====== Dataset extract

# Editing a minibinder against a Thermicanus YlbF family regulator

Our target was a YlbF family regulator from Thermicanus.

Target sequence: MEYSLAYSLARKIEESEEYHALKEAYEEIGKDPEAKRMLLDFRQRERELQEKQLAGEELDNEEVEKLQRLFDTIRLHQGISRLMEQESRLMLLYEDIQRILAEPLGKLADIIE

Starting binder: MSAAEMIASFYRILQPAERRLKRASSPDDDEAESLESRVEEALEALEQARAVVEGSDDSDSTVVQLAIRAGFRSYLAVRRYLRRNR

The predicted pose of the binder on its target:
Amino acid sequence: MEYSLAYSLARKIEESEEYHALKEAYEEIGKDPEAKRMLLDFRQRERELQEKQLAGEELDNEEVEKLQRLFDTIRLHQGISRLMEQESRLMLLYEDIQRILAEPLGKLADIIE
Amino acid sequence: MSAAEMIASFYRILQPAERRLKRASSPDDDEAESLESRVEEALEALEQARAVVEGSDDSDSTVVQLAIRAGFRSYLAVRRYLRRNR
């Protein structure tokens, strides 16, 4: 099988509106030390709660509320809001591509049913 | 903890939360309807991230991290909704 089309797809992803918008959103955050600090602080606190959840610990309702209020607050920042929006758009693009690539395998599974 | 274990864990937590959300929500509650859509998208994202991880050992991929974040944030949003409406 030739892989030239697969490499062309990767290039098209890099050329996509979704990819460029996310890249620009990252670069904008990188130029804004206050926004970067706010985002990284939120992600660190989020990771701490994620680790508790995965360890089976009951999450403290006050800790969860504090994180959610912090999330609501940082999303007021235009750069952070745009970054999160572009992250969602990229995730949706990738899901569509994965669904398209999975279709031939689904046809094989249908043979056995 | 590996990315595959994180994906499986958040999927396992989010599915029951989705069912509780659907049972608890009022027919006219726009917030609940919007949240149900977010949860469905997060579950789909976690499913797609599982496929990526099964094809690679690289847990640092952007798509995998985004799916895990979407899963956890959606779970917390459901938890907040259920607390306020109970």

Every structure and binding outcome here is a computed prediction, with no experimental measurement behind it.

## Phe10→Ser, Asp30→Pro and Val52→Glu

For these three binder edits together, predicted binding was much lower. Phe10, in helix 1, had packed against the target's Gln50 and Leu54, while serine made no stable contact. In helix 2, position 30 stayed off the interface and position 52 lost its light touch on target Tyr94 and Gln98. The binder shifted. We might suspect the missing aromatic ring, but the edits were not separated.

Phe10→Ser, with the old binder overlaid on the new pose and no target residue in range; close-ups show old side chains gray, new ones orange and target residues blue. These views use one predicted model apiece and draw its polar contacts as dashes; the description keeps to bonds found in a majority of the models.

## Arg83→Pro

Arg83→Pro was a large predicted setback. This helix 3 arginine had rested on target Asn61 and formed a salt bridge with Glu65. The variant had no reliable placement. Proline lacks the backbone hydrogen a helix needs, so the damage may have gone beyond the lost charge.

============
====== Dataset extract

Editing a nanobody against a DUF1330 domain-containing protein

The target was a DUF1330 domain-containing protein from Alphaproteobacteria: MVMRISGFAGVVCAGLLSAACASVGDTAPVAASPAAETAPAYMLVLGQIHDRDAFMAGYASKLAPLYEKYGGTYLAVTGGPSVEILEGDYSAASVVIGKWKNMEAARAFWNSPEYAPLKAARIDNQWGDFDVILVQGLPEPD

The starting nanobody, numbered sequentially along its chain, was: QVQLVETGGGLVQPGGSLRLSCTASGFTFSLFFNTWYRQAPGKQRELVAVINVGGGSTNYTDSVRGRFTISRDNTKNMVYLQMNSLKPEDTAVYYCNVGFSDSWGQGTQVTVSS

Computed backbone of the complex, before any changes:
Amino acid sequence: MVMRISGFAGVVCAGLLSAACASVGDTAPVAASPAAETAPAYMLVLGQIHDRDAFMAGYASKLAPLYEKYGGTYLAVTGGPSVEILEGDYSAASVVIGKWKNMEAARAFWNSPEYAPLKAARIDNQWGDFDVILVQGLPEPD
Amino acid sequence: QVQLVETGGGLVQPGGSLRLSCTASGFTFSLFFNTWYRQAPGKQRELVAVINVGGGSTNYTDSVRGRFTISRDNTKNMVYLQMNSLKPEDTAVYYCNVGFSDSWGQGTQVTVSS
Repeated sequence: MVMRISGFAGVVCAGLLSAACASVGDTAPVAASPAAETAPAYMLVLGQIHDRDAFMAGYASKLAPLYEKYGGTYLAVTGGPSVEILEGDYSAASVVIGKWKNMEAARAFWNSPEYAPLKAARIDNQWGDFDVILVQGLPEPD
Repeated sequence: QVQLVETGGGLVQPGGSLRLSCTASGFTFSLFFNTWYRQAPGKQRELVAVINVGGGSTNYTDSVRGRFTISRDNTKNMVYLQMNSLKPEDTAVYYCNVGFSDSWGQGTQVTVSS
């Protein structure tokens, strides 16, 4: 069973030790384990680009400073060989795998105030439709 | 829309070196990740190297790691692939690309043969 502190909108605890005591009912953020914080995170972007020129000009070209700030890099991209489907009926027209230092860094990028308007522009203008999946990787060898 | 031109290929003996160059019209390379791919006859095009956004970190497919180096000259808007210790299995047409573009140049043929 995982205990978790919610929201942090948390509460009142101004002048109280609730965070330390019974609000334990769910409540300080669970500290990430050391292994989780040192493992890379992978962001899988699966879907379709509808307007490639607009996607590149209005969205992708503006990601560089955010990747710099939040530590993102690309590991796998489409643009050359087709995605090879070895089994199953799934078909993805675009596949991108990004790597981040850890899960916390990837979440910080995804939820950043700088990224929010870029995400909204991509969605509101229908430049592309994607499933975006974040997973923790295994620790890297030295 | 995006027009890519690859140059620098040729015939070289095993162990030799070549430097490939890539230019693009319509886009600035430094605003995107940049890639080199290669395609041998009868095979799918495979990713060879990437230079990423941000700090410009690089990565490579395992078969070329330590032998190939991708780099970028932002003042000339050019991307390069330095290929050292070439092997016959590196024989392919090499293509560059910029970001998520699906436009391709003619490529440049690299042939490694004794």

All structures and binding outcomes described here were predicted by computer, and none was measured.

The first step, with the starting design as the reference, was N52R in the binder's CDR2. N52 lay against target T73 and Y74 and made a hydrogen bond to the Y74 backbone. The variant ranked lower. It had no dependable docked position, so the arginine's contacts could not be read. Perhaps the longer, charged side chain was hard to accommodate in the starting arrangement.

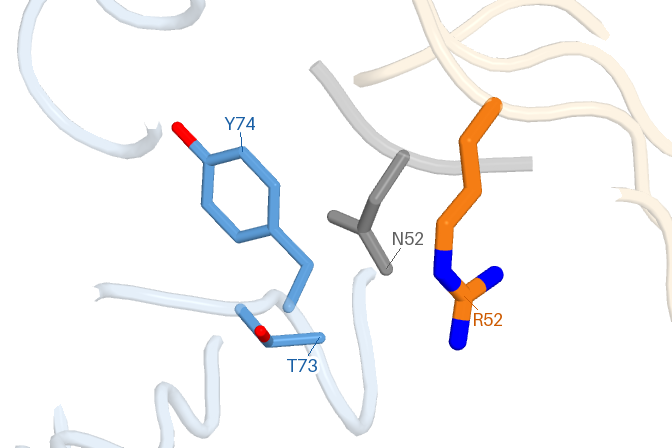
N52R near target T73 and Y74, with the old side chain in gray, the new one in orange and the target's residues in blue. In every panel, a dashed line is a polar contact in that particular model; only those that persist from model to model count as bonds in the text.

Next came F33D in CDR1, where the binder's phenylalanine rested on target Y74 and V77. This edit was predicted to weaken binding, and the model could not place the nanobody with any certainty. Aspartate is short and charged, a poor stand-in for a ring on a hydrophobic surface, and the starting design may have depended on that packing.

============
====== Dataset extract

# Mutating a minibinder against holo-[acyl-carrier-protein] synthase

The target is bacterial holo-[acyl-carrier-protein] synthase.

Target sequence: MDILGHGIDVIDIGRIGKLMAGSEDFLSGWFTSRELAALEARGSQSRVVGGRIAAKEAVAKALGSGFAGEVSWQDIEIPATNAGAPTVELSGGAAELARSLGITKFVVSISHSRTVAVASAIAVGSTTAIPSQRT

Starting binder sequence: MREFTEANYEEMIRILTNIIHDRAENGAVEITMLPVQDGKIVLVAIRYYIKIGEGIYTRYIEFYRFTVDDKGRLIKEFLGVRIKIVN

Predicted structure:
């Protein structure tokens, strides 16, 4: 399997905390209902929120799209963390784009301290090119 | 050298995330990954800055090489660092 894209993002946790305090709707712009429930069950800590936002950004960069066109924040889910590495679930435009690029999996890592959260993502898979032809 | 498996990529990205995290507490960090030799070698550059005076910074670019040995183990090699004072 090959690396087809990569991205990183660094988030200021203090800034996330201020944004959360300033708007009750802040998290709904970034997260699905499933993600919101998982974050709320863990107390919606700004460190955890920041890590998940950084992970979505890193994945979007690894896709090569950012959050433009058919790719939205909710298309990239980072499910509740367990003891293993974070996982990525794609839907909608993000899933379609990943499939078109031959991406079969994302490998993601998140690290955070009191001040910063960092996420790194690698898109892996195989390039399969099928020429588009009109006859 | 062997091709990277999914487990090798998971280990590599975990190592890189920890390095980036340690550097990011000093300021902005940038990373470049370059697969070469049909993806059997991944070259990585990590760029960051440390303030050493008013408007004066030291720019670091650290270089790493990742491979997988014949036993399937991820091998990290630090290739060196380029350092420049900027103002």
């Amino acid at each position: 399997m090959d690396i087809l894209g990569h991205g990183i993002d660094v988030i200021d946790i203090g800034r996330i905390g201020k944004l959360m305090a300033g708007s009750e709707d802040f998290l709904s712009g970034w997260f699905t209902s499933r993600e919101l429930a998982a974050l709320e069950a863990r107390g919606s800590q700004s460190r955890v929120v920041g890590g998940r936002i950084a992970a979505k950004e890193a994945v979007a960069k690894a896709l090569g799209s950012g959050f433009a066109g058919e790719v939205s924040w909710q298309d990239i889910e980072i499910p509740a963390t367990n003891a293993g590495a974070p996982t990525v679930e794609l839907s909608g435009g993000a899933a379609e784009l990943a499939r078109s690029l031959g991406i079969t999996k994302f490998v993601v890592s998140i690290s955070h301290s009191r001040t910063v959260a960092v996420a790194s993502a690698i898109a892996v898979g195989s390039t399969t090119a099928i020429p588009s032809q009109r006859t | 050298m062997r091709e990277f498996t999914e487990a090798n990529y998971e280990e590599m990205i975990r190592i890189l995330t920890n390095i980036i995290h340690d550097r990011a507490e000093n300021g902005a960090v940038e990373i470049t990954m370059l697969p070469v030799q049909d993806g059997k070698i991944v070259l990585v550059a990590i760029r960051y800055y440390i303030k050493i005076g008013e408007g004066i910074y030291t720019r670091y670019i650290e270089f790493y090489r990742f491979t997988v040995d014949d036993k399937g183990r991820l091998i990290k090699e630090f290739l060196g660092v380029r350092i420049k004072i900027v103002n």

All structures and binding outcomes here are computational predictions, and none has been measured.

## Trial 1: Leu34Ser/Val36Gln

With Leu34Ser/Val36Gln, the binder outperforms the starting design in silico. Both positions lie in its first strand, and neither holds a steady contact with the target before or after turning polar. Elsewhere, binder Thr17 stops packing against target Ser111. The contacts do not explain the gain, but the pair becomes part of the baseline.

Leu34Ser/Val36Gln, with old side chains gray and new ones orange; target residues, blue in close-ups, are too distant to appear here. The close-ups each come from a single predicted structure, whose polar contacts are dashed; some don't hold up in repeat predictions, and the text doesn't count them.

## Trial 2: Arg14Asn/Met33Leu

============

- [Activity]
Whichever lines of the data include the word "backbone", pull them out.

- [Solution to this exercise]
Arg83→Pro was a large predicted setback. This helix 3 arginine had rested on target Asn61 and formed a salt bridge with Glu65. The variant had no reliable placement. Proline lacks the backbone hydrogen a helix needs, so the damage may have gone beyond the lost charge.
Computed backbone of the complex, before any changes:
The first step, with the starting design as the reference, was N52R in the binder's CDR2. N52 lay against target T73 and Y74 and made a hydrogen bond to the Y74 backbone. The variant ranked lower. It had no dependable docked position, so the arginine's contacts could not be read. Perhaps the longer, charged side chain was hard to accommodate in the starting arrangement.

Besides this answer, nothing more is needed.